TX Group / Key word(s): Half Year Results
TX Group publishes half-year results for 2025 and announces share buyback programme
26-Aug-2025 / 06:30 CET/CEST
Release of an ad hoc announcement pursuant to Art. 53 LR
The issuer is solely responsible for the content of this announcement.
The results of TX Group for the first half of 2025 show a mixed picture. The digital platforms JobCloud (50%) and SMG Swiss Marketplace Group (30.72%) continued to operate successfully. For Goldbach, 20 Minuten and Tamedia, the environment remained challenging and the transformation under way to reduce complexity and expand the digital offering was being pursued rigorously. The company also intends to launch a share buyback programme in the near future.
In a challenging market environment, the TX Group proved to be operationally robust and was able to drive important strategic initiatives forward.
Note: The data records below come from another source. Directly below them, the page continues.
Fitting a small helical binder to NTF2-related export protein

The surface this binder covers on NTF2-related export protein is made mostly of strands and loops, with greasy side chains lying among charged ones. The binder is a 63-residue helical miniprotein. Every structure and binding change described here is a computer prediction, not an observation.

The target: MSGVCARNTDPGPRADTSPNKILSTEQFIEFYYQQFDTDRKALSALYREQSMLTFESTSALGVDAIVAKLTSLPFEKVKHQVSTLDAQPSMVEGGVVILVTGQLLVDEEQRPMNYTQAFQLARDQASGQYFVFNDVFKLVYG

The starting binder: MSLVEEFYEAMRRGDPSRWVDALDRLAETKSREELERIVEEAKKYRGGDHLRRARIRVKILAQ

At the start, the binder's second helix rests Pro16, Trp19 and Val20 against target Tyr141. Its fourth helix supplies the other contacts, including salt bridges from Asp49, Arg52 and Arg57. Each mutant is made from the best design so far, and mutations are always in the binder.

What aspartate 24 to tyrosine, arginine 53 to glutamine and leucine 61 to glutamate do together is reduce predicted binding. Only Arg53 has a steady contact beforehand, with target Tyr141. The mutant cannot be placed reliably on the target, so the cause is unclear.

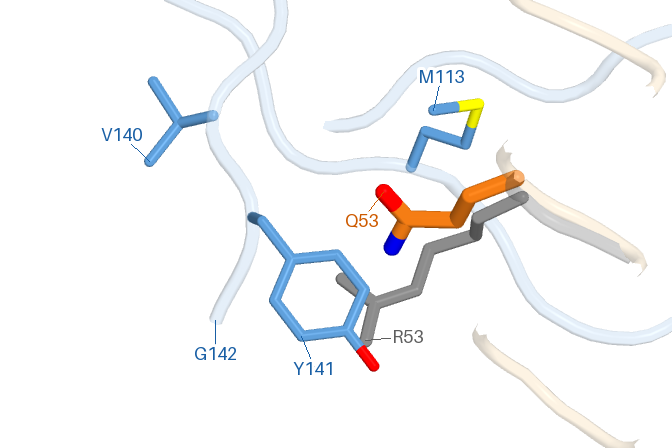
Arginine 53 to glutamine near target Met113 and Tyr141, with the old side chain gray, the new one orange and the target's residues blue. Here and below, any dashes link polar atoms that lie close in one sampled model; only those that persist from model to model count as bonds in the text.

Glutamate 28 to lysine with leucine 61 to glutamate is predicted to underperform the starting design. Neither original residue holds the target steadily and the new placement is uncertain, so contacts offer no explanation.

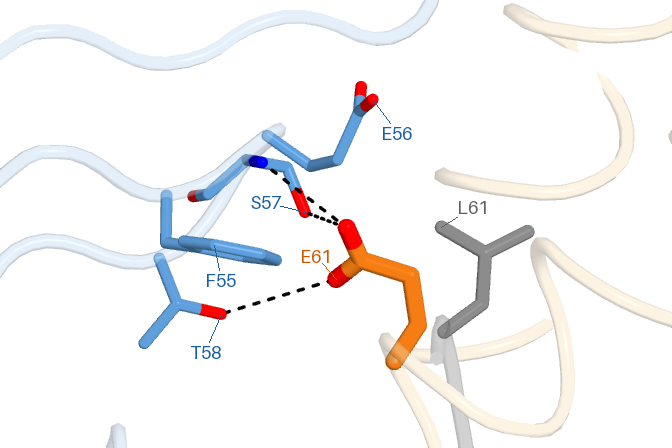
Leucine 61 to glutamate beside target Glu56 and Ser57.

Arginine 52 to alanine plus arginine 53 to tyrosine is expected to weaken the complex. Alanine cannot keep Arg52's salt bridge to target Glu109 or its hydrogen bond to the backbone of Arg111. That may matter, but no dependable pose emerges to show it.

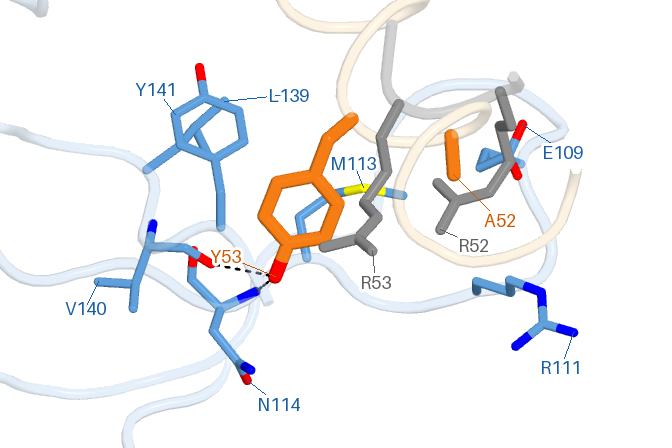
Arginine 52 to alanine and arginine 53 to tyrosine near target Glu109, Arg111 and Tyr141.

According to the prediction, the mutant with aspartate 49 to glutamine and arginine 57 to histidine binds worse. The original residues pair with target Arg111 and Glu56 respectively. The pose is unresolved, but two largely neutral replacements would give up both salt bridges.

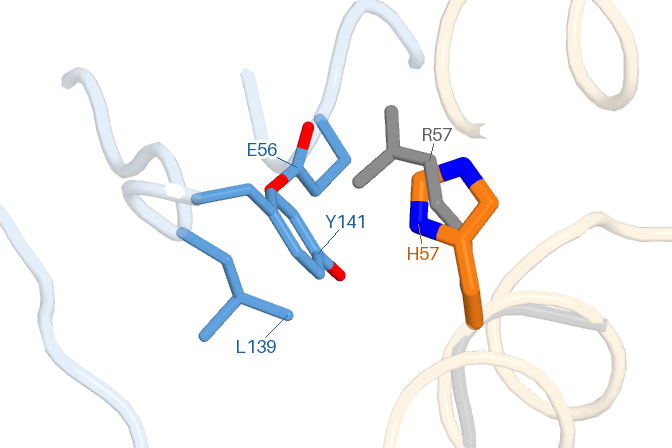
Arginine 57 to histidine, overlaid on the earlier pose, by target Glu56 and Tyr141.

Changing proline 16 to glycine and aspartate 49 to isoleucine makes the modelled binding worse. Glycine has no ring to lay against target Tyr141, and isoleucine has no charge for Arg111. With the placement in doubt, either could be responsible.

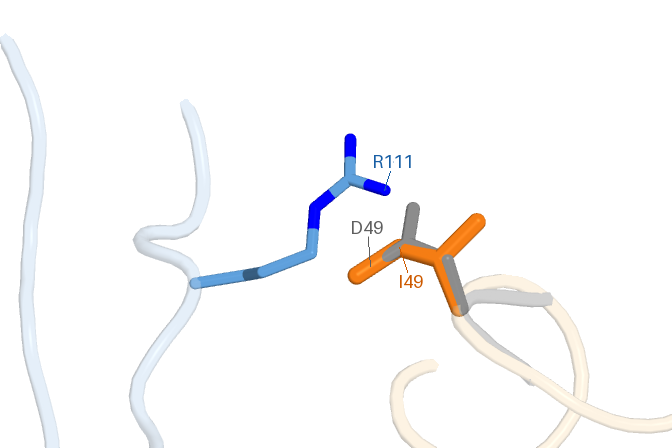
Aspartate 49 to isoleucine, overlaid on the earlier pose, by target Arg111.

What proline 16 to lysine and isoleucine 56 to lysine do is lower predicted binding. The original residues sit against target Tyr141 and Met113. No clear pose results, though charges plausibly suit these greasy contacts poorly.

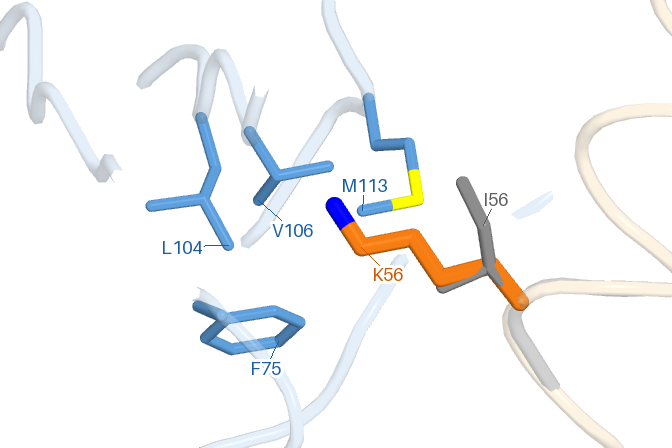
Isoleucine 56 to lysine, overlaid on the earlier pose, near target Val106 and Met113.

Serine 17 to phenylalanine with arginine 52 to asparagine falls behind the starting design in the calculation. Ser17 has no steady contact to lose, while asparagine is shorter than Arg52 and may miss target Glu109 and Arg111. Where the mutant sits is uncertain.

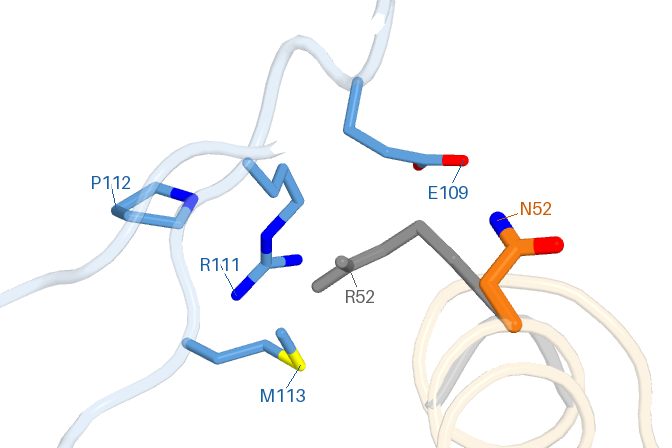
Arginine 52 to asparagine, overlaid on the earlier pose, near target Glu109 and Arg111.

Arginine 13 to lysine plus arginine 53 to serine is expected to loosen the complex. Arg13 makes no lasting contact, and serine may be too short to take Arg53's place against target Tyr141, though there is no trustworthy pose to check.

The trends in the different divisions reflected both structural challenges in the media industry and the dynamic performance of digital platforms,
albeit with different manifestations.
In the first half, the TX Group posted consolidated revenues of CHF 426.6 million (previous year: CHF 461.0 million) and operating income (EBIT adj.) of CHF 38. 5 million (previous year: CHF 56.5 million). While the media brands remained exposed to the structural change in the industry, the digital platforms maintained their leading market position. The rigorous implementation of the transformation under way in the media area and investments in the diversification strategy and digitalisation affected the results. One-off effects also had an impact.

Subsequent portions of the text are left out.